WHAT TO PRODUCE: Line count for the string "model": give the number of lines in the data below that contain it, and nothing more.

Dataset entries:

***

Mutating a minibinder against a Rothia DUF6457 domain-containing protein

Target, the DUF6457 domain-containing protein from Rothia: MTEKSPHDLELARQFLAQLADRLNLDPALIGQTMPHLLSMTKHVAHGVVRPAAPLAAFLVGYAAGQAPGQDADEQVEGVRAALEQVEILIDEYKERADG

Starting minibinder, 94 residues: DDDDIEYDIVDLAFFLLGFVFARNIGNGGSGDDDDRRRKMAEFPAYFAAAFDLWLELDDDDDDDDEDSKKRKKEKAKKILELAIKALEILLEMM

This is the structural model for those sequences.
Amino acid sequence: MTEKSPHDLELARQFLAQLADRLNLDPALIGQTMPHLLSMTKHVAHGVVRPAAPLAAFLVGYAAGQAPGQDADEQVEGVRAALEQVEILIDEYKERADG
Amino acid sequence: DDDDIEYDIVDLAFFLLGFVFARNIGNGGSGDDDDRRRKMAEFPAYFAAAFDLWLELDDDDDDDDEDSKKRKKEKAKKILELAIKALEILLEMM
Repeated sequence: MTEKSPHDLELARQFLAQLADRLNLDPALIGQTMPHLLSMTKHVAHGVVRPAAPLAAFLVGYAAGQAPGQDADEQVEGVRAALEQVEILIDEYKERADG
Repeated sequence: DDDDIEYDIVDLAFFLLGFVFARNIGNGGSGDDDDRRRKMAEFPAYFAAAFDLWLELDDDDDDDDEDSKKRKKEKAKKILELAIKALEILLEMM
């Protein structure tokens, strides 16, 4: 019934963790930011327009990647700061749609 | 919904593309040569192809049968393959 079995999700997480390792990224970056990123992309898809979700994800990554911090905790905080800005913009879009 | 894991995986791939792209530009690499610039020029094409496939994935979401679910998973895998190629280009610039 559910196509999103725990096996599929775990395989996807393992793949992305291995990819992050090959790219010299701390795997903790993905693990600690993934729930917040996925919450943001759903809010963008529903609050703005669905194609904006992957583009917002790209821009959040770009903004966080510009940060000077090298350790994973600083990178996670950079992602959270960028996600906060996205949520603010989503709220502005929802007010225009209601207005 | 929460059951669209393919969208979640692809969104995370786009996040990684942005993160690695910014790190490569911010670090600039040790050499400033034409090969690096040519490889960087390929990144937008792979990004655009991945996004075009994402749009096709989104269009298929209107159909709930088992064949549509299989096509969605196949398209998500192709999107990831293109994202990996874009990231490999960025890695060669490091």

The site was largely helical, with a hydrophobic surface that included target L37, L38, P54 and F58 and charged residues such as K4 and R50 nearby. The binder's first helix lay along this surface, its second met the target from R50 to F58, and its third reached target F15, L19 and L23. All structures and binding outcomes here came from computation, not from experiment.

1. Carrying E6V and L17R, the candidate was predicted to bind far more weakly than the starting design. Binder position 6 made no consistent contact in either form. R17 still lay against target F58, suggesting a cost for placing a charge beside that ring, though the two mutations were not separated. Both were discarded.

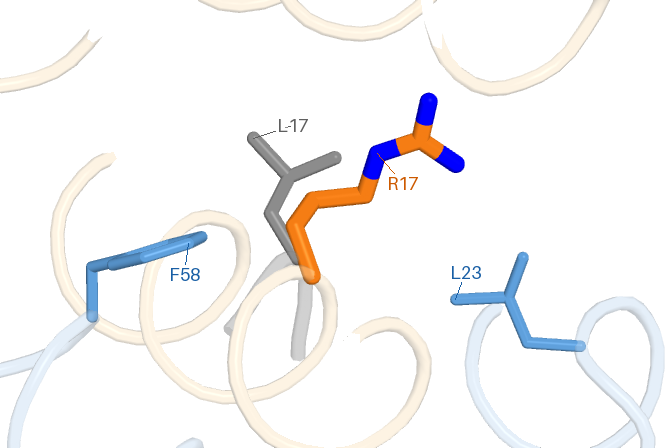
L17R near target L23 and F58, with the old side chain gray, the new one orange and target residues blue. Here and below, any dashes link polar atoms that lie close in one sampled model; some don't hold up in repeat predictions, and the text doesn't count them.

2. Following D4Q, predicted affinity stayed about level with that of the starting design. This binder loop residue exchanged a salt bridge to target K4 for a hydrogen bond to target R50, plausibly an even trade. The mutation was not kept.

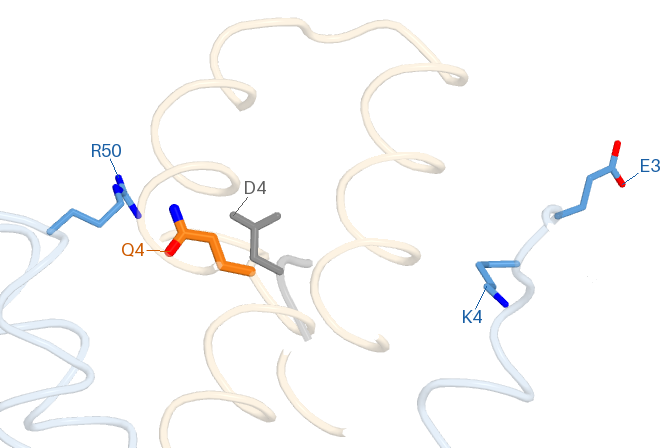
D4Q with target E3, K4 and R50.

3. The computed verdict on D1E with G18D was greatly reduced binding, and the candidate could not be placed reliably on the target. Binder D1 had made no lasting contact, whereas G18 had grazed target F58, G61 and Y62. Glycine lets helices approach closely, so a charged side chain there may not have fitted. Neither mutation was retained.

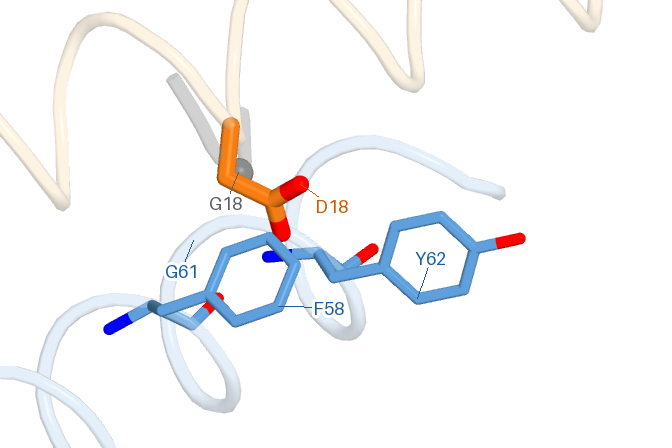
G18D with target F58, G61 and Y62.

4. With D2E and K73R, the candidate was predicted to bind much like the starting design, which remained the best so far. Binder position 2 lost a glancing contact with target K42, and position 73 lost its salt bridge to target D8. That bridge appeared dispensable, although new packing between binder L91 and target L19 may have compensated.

***

OUTPUT OF THE TASK: 2